A Calcium- and GTP-Dependent Transglutaminase in Leishmania infantum

Abstract

While human and animal leishmaniasis affect several millions of people worldwide, L. infantum is the species responsible for visceral leishmaniasis in Europe, Middle East, and America. Antileishmanial drugs present issues associated with drug toxicity and increasing parasite resistance. Therefore, the study of this parasite with a focus on new potential drug targets is extremely useful. Accordingly, we purified and characterized a transglutaminase (TGase) from L. infantum promastigotes. While Tgases are known to be involved in cell death and autophagy, it appears that these functions are very important for parasites' virulence. For the first time, we showed a Ca²⁺- and GTP-dependent TGase in Leishmania corresponding to a 54 kDa protein, which was purified by two chromatographic steps: DEAE-Sepharose and Heparin-Sepharose. Using polyclonal antibodies against a 50-amino-acid conserved region of the catalytic core of human TGase 2, we revealed two other bands of 66 and 75 kDa. The 54 kDa band appears to be different from the previously reported TGase, which was shown to be Ca²⁺- independent. Future research should address the identification of the purified enzyme sequence and, subsequently, its cloning to more comprehensively investigate its pathophysiological function and possible differences from mammal enzymes.

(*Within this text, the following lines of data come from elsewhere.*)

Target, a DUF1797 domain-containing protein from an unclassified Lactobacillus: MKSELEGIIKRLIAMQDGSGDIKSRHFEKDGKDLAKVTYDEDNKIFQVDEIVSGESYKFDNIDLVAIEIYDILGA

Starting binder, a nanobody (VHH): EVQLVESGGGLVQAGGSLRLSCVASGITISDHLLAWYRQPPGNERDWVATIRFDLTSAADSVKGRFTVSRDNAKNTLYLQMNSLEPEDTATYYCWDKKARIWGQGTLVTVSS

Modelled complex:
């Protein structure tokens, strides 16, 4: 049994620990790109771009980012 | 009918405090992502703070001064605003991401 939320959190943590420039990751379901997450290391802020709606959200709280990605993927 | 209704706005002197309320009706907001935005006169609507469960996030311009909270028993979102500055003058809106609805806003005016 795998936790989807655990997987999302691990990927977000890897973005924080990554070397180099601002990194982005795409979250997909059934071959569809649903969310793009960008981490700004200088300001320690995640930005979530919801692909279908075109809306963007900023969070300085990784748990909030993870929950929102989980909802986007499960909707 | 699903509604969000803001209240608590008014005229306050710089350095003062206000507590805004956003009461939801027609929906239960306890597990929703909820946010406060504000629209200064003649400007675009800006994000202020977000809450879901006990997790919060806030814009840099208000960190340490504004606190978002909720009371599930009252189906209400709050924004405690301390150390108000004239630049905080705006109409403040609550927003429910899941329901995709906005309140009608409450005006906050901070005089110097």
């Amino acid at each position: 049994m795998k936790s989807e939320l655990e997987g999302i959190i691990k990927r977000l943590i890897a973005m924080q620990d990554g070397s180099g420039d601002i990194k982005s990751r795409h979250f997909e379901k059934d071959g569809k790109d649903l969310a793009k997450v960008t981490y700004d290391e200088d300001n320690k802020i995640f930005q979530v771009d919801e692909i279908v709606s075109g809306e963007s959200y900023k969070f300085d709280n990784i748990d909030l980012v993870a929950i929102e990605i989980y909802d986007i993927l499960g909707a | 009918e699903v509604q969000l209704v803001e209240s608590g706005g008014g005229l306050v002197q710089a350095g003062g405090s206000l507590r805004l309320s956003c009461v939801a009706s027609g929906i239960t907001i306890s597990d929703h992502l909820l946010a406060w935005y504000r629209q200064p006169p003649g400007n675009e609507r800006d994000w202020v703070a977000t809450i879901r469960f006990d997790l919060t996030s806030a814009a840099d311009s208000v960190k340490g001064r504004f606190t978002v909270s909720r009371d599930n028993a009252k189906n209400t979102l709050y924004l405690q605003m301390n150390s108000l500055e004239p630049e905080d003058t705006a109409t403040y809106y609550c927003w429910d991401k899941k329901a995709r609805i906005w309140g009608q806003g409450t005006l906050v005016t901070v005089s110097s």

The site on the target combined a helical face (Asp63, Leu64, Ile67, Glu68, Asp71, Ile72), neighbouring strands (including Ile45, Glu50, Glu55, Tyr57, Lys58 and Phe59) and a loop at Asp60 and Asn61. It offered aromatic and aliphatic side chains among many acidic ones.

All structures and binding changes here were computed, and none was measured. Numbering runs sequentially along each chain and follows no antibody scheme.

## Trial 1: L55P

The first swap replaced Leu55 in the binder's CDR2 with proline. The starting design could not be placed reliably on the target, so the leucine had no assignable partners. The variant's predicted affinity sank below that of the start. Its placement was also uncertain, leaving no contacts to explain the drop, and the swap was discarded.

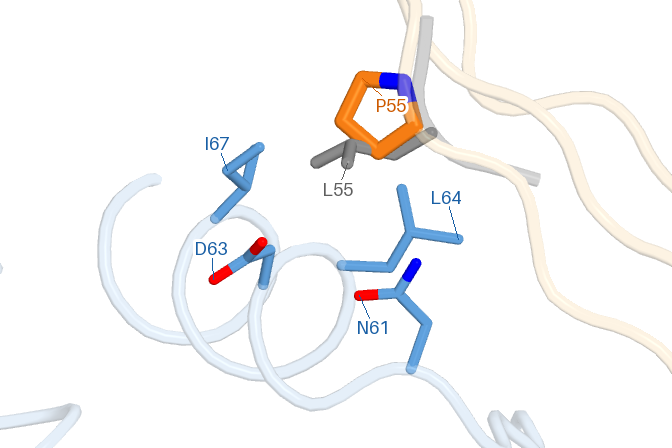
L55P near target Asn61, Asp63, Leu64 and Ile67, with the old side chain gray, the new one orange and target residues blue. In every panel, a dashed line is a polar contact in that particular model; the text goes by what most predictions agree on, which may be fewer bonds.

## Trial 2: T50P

Keywords: GTP-dependent activity; Leishmania; calcium-dependent activity; protein cross-linking; transamidation; transglutaminase.

Figure 1

Detection of TGase activity in cultured promastigotes of L. infantum in vivo (A–C) and in vitro (D). (A) DAPI-stained nuclei of the parasites. (B) Fluorescein-cadaverine (FC) labelling of indigenous proteins via TGase activity. (C) Merged photo of A and B. Fluorescence was detected by Nikon Microphot FXA fluorescent microscope (×100 magnification). (D) 15% SDS-PAGE of L. infantum promastigotes lysate, labelled with FC. The green bands show excitation of the FC, and the red bands denote excited Cy5, which labels the molecular-mass marker. Molecular Imager System PHAROS Bio-Rad FX and software Quantity One 1-D were used for gel analysis. From left to right: lane M—molecular-mass marker; lane 1—parasite extract + FC + dimethyl casein (arrows); lane 2—parasite extract + FC; lane 3—parasite extract + FC + dimethyl casein+ putrescine; and lane 4—dimethyl casein alone (no fluorescence).

Figure 2

Ca²⁺ activation and GTP inhibition of L. infantum promastigotes’ activity. The percentages of the activities are represented. (A) Addition of EGTA to the reaction mix significantly reduced the enzyme’s activity (p < 0.001), and treatment of lysate with additional Ca²⁺ increased the enzyme’s activity. (B) Addition of GTP markedly reduced TGase activity.

Figure 3

10% SDS-PAGE (panel A) of the purified TGase and Western blot (panel B). Lane 1, fraction obtained from the affinity chromatography on Heparin-Sepharose; lane 2, molecular mass marker. (please find the WB full membrane in Figure S1).

Figure 4

Indirect immunofluorescent staining of L. infantum promastigotes smeared on glass slides with human TGase 2 rabbit polyclonal antibodies (orb2986) and FITC-tagged anti-rabbit antibodies. FITC fluorescence was visualized using a Nikon Microphot FXA fluorescent microscope (×40 magnification). (A) DAPI-stained nuclei of the parasites. (B) FITC labelling. (C) Merged image of A and B.

Figure 5

10% SDS-PAGE electrophoresis and immunoblotting of L. infantum promastigotes lysates using transglutaminase polyclonal antibodies (orb2986), HRP-conjugated Goat anti-Rabbit (H + L) secondary antibodies, and ECL detection system. Lane 1, purified guinea pig TGase; lane 2, IZSLER_MO1 L. infantum extract; and lane 3, MHOM/TN80/IPT1 L. infantum extract. (please find the WB full membrane in Figure S1).